Exercise :: When the line containing "# Editing a" is found in the data below, copy it and each line after it through the line containing "The two are", exactly and with no others.

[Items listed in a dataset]
Content starts

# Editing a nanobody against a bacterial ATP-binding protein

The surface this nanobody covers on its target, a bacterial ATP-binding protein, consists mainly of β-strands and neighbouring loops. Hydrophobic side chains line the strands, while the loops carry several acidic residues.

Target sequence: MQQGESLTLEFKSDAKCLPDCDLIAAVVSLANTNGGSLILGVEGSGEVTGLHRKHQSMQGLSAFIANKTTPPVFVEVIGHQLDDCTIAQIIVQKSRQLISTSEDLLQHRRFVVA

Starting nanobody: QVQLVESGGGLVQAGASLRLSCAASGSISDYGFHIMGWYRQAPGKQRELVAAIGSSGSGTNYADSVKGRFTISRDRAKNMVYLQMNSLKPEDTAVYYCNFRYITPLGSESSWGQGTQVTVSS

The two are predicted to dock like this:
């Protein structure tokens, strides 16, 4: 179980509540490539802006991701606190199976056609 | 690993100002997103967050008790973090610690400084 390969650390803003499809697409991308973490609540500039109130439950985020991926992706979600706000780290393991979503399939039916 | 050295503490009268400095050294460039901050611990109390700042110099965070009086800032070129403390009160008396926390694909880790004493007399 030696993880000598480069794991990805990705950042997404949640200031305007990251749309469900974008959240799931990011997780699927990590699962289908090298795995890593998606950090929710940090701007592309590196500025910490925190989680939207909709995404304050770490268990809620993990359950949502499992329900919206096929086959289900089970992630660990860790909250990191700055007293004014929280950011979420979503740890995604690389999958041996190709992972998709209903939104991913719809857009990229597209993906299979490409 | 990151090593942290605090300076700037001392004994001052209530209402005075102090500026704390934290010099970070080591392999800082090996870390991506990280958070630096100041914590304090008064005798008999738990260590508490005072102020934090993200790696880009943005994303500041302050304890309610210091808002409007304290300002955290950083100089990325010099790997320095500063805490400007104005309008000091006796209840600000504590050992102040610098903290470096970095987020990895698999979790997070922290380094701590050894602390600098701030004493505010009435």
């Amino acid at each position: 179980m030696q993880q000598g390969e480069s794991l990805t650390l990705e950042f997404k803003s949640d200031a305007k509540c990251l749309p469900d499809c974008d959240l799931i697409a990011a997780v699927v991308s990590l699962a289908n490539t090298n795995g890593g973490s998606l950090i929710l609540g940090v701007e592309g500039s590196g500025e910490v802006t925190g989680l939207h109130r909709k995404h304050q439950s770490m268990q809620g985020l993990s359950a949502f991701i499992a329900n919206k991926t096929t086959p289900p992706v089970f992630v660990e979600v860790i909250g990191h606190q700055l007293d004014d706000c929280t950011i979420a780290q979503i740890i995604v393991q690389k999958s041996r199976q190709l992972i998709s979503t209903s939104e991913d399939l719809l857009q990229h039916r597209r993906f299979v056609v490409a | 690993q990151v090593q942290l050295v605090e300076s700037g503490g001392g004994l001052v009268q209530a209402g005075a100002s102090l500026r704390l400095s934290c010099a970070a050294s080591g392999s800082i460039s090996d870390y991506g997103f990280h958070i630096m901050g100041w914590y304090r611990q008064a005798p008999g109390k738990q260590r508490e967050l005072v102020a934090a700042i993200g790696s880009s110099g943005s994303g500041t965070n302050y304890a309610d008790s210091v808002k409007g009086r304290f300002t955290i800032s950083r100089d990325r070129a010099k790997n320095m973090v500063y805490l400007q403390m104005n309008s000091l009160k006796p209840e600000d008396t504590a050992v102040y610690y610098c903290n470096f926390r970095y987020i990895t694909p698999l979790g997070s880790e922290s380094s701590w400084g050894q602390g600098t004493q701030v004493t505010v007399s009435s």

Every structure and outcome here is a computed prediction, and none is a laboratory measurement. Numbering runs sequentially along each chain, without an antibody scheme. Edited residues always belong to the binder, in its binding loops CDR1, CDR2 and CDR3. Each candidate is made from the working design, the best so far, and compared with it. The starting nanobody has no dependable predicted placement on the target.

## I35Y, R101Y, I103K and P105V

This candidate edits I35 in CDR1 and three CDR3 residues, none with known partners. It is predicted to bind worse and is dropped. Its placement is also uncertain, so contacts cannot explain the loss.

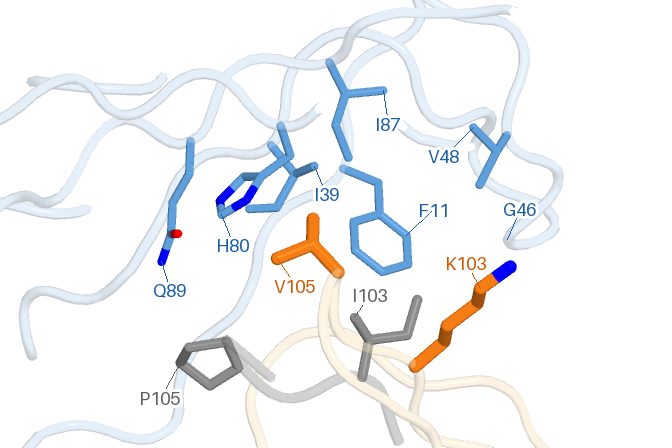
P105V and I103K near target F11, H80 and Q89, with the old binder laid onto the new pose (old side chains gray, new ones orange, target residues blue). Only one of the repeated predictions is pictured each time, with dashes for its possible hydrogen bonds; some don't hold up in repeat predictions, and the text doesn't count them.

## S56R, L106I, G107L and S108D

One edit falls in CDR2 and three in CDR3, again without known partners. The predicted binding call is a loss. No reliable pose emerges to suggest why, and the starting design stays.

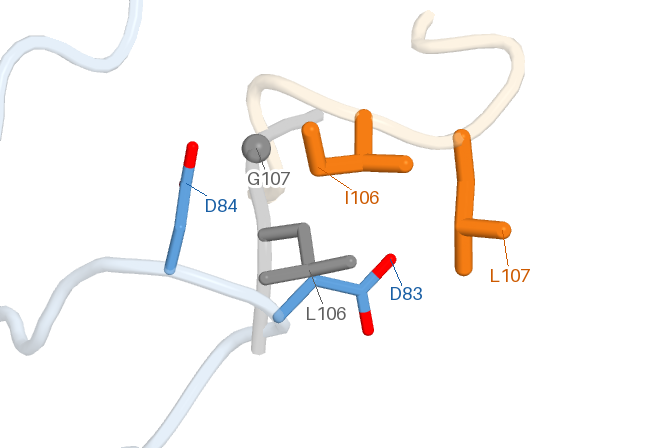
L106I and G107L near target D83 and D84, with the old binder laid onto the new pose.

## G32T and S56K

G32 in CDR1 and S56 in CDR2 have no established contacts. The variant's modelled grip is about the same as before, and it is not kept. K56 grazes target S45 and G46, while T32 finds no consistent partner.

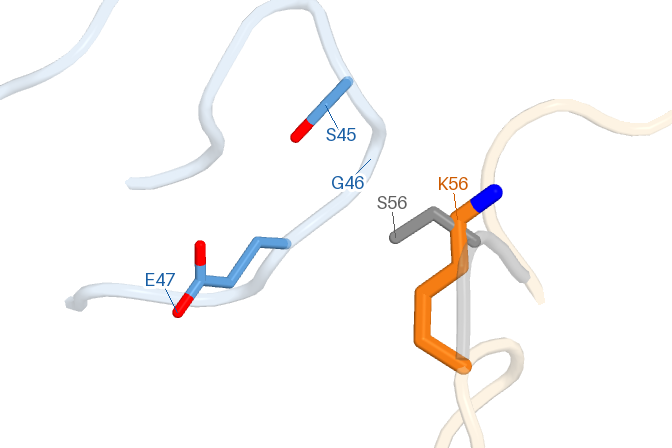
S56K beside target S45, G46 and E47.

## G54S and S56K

Content ends
Content starts

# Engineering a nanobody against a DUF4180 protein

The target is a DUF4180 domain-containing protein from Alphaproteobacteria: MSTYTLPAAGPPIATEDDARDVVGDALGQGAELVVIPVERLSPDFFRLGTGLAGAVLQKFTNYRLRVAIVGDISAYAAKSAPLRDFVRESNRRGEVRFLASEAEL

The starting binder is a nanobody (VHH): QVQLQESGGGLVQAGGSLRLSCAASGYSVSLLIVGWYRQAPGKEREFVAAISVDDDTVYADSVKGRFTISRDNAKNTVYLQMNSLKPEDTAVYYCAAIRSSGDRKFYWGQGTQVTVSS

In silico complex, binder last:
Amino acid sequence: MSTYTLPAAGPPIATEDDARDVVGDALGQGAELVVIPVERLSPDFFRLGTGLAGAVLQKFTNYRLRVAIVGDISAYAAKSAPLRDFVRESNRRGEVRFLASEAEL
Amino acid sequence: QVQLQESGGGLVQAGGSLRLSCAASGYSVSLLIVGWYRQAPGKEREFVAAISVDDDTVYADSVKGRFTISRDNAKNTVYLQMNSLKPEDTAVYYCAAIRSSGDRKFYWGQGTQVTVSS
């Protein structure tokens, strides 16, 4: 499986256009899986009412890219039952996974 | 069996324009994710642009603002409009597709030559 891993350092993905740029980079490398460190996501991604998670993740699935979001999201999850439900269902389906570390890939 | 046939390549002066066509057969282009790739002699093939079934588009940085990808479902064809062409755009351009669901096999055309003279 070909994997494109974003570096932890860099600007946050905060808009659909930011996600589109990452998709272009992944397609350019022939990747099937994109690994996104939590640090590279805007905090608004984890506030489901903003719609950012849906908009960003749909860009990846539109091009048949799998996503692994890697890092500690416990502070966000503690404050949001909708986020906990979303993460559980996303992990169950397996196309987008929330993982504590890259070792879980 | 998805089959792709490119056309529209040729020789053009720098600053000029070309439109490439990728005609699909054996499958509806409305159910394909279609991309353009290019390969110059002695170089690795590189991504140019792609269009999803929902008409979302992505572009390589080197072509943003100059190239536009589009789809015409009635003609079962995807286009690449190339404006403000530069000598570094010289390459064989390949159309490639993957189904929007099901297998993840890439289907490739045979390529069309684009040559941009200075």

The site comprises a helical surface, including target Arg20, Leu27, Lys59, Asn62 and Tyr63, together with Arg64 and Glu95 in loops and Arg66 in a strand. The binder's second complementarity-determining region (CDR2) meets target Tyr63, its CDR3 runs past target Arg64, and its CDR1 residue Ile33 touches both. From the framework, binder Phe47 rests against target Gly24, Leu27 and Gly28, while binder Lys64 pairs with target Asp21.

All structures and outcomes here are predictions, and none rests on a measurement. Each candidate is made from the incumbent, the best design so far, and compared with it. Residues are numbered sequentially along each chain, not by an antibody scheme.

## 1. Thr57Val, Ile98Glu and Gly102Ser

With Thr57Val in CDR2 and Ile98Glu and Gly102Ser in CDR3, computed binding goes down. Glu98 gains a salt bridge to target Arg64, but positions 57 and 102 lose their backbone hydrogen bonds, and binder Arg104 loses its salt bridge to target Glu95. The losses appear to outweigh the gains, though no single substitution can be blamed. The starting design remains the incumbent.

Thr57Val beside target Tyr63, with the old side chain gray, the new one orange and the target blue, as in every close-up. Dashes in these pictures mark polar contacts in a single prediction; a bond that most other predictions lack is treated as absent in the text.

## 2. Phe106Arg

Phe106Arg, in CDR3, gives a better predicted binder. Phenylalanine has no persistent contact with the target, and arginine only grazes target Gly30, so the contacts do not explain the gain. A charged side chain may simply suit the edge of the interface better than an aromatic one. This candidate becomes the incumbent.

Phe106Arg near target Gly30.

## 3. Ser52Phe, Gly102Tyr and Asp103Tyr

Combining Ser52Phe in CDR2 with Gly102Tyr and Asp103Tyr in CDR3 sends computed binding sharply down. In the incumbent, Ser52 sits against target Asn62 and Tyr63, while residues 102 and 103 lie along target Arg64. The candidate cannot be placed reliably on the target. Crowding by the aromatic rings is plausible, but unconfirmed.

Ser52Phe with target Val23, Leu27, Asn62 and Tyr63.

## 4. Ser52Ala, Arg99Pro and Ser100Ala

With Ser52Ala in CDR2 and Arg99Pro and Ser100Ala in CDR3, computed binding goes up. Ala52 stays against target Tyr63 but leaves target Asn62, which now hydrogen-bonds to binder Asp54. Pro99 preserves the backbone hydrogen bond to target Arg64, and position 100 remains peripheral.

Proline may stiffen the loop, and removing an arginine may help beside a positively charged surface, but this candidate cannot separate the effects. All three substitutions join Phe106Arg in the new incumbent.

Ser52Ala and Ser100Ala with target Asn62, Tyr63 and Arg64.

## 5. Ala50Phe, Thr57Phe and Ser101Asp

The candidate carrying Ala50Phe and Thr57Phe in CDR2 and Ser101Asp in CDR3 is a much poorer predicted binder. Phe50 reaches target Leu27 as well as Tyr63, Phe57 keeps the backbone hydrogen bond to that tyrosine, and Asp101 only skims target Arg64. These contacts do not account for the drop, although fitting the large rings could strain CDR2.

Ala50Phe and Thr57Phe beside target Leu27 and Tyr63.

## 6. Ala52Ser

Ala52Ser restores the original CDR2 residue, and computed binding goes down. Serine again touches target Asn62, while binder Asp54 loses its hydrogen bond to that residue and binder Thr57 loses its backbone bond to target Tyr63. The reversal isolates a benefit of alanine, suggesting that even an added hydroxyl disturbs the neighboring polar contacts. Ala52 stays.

Content ends
Content starts

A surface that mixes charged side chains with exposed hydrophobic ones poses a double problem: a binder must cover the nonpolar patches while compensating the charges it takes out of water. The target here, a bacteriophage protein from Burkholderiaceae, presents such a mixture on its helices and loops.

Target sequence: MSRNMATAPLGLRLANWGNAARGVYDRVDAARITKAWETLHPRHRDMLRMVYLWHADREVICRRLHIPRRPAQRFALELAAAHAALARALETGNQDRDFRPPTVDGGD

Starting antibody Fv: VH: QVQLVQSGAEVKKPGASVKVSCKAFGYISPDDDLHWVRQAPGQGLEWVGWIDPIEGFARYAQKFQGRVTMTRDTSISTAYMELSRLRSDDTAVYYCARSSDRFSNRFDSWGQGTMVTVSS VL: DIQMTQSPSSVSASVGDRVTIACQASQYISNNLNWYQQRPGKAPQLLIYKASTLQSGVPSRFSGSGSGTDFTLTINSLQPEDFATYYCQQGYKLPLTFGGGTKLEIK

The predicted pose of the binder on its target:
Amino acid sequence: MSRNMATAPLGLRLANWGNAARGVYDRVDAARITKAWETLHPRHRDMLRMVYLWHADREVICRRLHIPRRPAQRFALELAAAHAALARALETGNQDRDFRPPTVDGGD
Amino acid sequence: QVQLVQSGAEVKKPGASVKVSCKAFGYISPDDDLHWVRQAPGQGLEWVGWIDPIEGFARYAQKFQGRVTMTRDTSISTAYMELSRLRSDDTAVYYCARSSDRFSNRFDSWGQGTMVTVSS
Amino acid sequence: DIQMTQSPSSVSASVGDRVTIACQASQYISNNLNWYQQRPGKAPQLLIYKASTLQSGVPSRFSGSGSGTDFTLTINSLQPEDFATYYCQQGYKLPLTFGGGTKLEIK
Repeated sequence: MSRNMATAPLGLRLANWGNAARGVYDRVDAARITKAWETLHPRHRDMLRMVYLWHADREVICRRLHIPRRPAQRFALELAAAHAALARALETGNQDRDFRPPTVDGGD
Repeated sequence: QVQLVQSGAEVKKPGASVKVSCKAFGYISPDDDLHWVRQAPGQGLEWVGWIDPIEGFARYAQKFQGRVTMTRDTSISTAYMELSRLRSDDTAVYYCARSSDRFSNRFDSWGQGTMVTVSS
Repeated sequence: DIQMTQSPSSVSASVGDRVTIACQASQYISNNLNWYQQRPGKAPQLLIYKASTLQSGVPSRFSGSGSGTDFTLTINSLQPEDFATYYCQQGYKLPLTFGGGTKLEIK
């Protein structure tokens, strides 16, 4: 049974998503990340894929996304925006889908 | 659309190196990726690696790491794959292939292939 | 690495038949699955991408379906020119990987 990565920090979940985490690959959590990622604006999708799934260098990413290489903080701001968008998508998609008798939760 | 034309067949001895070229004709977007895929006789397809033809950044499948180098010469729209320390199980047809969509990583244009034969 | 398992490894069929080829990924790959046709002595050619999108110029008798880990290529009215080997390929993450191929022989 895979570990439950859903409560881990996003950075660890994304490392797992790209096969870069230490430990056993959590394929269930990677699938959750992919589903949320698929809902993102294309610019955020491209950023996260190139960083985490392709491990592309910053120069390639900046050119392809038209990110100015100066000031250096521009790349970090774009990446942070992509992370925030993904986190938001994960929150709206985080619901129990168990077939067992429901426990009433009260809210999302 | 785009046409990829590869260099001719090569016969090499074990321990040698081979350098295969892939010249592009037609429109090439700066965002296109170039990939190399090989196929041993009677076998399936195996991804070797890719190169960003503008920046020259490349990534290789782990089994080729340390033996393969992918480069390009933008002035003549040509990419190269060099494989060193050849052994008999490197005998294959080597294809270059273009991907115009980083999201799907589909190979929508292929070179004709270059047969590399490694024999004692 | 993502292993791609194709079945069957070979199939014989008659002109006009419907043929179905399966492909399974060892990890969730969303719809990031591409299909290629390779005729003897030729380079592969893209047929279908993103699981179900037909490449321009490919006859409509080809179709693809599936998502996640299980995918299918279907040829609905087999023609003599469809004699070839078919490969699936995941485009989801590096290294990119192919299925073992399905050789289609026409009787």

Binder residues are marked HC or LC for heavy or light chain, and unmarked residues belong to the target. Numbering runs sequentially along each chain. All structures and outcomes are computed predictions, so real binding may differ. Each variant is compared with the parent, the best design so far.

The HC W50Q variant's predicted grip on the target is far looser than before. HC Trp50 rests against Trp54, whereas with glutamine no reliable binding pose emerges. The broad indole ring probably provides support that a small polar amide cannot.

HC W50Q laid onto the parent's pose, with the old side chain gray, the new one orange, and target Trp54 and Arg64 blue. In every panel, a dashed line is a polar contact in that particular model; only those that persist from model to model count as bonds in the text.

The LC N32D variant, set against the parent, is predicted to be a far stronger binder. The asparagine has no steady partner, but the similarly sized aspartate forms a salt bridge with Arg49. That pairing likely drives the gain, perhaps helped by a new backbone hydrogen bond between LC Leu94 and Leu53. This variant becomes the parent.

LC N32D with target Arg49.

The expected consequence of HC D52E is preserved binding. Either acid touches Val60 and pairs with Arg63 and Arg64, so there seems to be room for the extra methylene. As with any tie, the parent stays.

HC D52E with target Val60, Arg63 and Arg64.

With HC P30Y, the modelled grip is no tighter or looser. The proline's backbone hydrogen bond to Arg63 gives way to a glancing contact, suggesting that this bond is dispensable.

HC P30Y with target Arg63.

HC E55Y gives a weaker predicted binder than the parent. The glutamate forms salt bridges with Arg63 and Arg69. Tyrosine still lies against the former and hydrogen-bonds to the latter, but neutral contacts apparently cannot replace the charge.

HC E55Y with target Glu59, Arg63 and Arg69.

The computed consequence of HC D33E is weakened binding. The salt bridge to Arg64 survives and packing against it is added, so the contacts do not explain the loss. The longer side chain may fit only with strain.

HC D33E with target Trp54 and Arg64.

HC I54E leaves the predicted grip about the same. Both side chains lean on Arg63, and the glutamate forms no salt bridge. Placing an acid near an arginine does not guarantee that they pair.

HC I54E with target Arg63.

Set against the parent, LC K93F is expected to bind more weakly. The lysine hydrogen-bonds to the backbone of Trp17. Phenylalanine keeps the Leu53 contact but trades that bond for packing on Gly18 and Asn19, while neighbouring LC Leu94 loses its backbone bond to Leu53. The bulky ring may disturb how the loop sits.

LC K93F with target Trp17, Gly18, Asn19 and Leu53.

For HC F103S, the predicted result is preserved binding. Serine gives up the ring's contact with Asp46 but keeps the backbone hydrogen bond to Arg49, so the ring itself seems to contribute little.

Content ends

Solution ::
# Editing a nanobody against a bacterial ATP-binding protein

The surface this nanobody covers on its target, a bacterial ATP-binding protein, consists mainly of β-strands and neighbouring loops. Hydrophobic side chains line the strands, while the loops carry several acidic residues.

Target sequence: MQQGESLTLEFKSDAKCLPDCDLIAAVVSLANTNGGSLILGVEGSGEVTGLHRKHQSMQGLSAFIANKTTPPVFVEVIGHQLDDCTIAQIIVQKSRQLISTSEDLLQHRRFVVA

Starting nanobody: QVQLVESGGGLVQAGASLRLSCAASGSISDYGFHIMGWYRQAPGKQRELVAAIGSSGSGTNYADSVKGRFTISRDRAKNMVYLQMNSLKPEDTAVYYCNFRYITPLGSESSWGQGTQVTVSS

The two are predicted to dock like this:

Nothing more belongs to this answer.